UK second-quarter retail sales growth strongest since 2004, but apparel suffers
today Jul 19, 2018
British retail sales grew by the most in over a decade in the second quarter of 2018, official data showed on Thursday, giving the Bank of England reassurance shoppers had shaken off a sluggish start to the year as it considers raising interest rates.
Retail sales volumes in June alone were down 0.5 percent from May as the World Cup kept some shoppers out of stores and at the low end of economists' forecasts in a Reuters poll.
But sales for the second quarter as a whole were 2.1 percent higher than the first three months of the year, the biggest calendar-quarter increase since the first quarter of 2004.
Retail sales growth and Britain's economy overall slowed in the first three months of 2018, due to heavy snow as well as ongoing pressures from high inflation and the anticipation of next year's Brexit, and the BoE said in May it would delay raising rates until it was sure that growth was back on track.
June retail sales were 2.9 percent higher than a year earlier versus forecasts of a 3.7 percent rise, slowing from 4.1 percent in May, which had been the fastest growth rate since November 2016.
The figures contrast with relatively soft wage growth and inflation data earlier this week which caused some economists to question whether the BoE will press ahead with a widely expected interest rate rise next month, only its second since the 2008 global financial crisis.
The ONS said the strong data for the retail sector - which makes up just 5 percent of the economy - would probably add 0.1 percentage points to second quarter GDP growth.
Earlier this month BoE Govenor Mark Carney said the economy appeared to be growing as forecast - bolstering market expectations for a rise - though his deputy Jon Cunliffe, who opposed the last rate rise in November, said wages were growing a bit less than the BoE had forecast.
Overall economic growth in Britain this year is likely to be the weakest since 2012, according to the International Monetary Fund, which cut its forecast to 1.4 percent on Monday.

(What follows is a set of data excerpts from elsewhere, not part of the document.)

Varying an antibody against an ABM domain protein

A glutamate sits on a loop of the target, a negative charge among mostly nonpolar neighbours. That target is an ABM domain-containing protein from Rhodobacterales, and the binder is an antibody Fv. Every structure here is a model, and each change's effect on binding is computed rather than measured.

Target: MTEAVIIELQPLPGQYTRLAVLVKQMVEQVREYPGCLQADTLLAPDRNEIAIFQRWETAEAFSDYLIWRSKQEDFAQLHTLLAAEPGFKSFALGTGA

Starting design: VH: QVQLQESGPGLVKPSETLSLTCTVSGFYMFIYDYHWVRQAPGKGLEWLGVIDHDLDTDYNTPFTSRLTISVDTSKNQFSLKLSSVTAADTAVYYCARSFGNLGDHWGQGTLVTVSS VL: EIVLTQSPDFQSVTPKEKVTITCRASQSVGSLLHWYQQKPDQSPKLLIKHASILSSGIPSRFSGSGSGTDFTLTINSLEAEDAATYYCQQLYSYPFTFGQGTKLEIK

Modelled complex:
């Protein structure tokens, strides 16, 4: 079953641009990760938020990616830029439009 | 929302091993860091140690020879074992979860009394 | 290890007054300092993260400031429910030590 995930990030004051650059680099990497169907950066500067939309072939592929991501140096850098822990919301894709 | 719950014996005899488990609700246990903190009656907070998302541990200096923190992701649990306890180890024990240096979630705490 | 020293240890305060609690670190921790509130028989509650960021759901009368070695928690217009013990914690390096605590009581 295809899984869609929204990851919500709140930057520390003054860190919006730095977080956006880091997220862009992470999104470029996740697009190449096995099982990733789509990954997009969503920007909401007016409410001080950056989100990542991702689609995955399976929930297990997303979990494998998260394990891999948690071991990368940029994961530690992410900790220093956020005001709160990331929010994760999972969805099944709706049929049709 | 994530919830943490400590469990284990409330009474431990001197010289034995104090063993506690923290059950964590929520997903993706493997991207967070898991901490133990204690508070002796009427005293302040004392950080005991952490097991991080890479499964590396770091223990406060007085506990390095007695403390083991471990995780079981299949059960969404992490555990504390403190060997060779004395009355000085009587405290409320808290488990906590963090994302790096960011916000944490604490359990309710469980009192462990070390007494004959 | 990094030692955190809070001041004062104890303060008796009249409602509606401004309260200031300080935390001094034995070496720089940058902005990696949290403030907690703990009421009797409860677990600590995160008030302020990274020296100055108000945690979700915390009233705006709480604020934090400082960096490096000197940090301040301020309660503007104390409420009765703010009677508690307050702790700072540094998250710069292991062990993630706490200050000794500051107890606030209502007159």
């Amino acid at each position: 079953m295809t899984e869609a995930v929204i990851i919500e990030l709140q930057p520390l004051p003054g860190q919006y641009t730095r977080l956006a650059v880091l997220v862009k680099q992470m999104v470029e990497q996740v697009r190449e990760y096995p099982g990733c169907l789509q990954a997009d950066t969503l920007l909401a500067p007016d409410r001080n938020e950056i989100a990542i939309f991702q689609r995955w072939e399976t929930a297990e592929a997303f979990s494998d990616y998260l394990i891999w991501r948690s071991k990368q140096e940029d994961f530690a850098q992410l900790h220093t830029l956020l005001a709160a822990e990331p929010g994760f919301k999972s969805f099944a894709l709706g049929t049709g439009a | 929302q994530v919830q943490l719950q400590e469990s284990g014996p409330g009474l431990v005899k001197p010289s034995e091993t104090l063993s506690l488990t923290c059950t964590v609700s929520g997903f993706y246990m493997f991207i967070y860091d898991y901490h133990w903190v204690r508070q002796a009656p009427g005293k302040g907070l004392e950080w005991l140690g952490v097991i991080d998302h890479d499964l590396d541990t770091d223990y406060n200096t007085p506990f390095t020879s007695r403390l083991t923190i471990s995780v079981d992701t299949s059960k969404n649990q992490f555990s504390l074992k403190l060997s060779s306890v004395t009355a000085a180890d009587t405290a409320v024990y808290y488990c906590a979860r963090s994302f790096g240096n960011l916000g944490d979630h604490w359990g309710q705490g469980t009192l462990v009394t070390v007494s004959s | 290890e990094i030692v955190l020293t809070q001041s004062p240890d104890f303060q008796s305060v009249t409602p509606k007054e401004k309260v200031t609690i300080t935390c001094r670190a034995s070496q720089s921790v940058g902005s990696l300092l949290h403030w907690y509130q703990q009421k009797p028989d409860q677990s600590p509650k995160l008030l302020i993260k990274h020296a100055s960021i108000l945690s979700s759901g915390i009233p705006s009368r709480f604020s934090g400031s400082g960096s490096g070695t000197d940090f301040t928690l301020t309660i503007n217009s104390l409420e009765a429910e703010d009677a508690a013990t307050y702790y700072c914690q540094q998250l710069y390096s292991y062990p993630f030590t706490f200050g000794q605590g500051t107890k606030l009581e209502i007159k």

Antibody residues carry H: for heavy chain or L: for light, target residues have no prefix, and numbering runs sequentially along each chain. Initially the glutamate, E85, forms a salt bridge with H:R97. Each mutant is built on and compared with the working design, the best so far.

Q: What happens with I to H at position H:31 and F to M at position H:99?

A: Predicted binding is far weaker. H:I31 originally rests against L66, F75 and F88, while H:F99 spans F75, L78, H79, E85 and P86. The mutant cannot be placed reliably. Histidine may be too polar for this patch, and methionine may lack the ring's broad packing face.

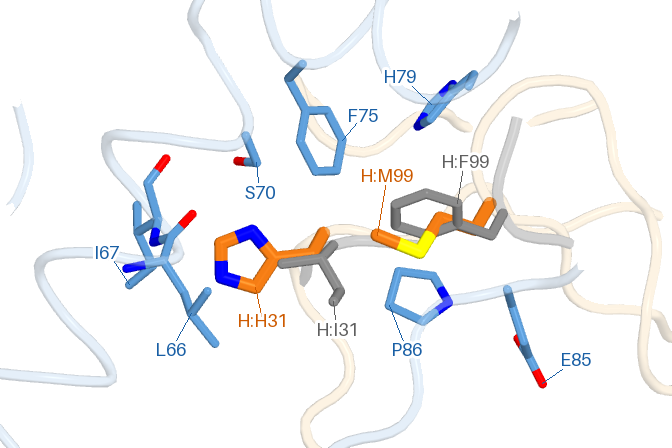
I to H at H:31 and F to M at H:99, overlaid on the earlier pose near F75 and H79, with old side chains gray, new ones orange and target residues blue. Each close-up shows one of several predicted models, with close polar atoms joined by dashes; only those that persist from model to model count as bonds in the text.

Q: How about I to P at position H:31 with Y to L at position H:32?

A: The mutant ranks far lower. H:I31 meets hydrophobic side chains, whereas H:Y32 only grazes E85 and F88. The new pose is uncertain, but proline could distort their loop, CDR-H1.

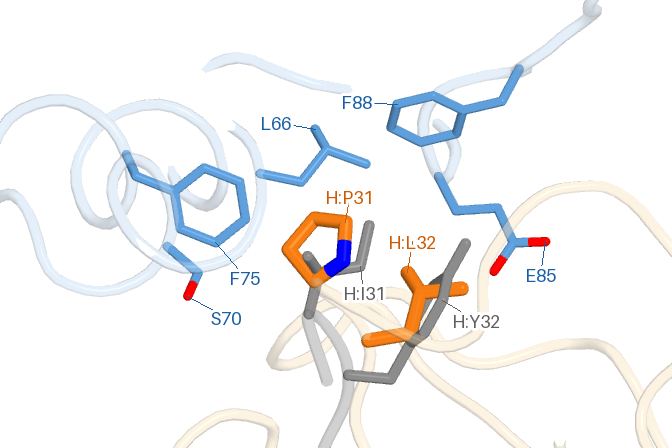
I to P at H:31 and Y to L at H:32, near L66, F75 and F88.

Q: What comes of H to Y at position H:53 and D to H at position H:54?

Cunliffe's view got a boost on Tuesday, when fresh data showed earnings rising at the slowest rate in six months. And on Wednesday inflation unexpectedly held steady, in part because heavy discounting of clothing negated the effect of higher fuel prices.
The latest retail sales data showed clothing sales suffered from the heat, but food and drink retailers did well as shoppers took advantage of unusually hot weather.
"However ... continued growth in food sales (was) offset by declining spending in many other shops as consumers stayed away from stores and instead enjoyed the World Cup and the heatwave," ONS statistician Rhian Murphy said.
Online clothing retailer ASOS reported rapid British sales growth last week, outstripping overseas sales.
But traditional clothing retailers such as Marks & Spencer , Debenhams and House of Fraser have struggled, and furniture retailers DFS and Dunelm last week reported lacklustre results, in part due to hot weather keeping shoppers away.